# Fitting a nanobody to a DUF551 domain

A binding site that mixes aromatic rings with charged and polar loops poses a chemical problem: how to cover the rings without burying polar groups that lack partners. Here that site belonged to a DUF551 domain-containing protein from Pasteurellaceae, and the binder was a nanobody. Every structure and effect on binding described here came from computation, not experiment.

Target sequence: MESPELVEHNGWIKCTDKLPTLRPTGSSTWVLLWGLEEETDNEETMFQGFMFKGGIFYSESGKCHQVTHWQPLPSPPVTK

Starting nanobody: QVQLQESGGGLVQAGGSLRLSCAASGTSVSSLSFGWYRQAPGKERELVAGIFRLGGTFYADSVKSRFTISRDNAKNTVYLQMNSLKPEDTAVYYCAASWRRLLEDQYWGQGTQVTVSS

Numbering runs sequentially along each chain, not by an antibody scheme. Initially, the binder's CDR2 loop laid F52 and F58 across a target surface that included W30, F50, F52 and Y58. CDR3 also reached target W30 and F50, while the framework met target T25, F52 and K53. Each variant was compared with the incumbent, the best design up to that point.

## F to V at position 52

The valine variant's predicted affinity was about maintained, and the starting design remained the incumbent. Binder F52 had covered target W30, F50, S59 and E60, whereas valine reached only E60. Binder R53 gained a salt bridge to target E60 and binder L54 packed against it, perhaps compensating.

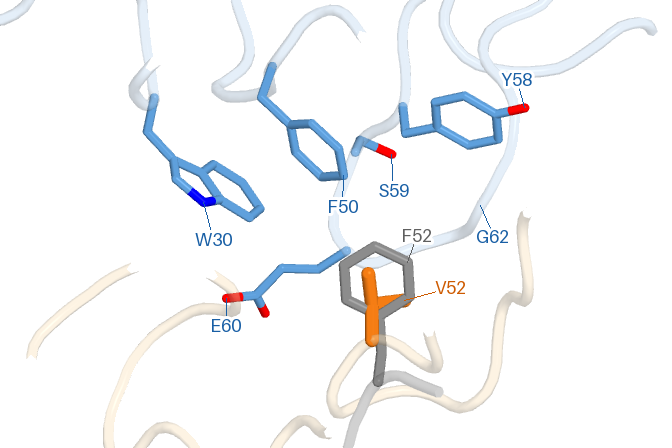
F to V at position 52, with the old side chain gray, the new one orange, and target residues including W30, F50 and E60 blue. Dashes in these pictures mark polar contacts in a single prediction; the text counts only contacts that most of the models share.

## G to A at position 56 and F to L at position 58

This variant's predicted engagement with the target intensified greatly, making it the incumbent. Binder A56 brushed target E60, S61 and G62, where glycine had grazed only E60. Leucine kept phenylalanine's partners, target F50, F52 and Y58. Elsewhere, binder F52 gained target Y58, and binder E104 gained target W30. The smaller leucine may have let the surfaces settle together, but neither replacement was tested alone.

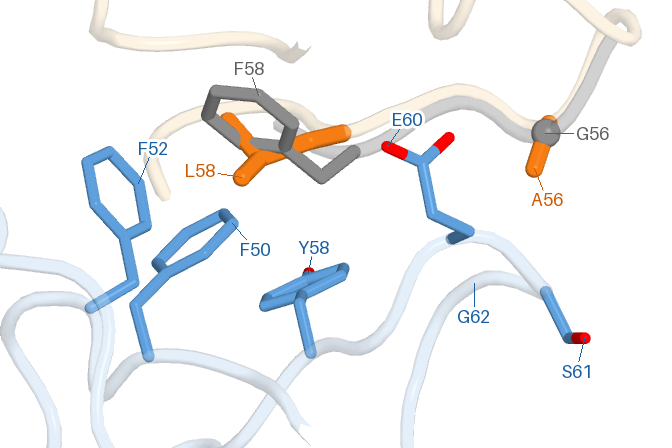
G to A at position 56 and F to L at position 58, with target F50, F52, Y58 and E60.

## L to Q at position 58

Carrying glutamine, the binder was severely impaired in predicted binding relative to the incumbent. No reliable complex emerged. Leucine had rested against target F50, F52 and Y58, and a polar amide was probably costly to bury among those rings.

[WORK TO BE COMPLETED] Everything in the records above should come back word for word, except the pictures.

[ANSWER TO THE EXERCISE]
# Fitting a nanobody to a DUF551 domain

A binding site that mixes aromatic rings with charged and polar loops poses a chemical problem: how to cover the rings without burying polar groups that lack partners. Here that site belonged to a DUF551 domain-containing protein from Pasteurellaceae, and the binder was a nanobody. Every structure and effect on binding described here came from computation, not experiment.

Target sequence: MESPELVEHNGWIKCTDKLPTLRPTGSSTWVLLWGLEEETDNEETMFQGFMFKGGIFYSESGKCHQVTHWQPLPSPPVTK

Starting nanobody: QVQLQESGGGLVQAGGSLRLSCAASGTSVSSLSFGWYRQAPGKERELVAGIFRLGGTFYADSVKSRFTISRDNAKNTVYLQMNSLKPEDTAVYYCAASWRRLLEDQYWGQGTQVTVSS

Numbering runs sequentially along each chain, not by an antibody scheme. Initially, the binder's CDR2 loop laid F52 and F58 across a target surface that included W30, F50, F52 and Y58. CDR3 also reached target W30 and F50, while the framework met target T25, F52 and K53. Each variant was compared with the incumbent, the best design up to that point.

## F to V at position 52

The valine variant's predicted affinity was about maintained, and the starting design remained the incumbent. Binder F52 had covered target W30, F50, S59 and E60, whereas valine reached only E60. Binder R53 gained a salt bridge to target E60 and binder L54 packed against it, perhaps compensating.

F to V at position 52, with the old side chain gray, the new one orange, and target residues including W30, F50 and E60 blue. Dashes in these pictures mark polar contacts in a single prediction; the text counts only contacts that most of the models share.

## G to A at position 56 and F to L at position 58

This variant's predicted engagement with the target intensified greatly, making it the incumbent. Binder A56 brushed target E60, S61 and G62, where glycine had grazed only E60. Leucine kept phenylalanine's partners, target F50, F52 and Y58. Elsewhere, binder F52 gained target Y58, and binder E104 gained target W30. The smaller leucine may have let the surfaces settle together, but neither replacement was tested alone.

G to A at position 56 and F to L at position 58, with target F50, F52, Y58 and E60.

## L to Q at position 58

Carrying glutamine, the binder was severely impaired in predicted binding relative to the incumbent. No reliable complex emerged. Leucine had rested against target F50, F52 and Y58, and a polar amide was probably costly to bury among those rings.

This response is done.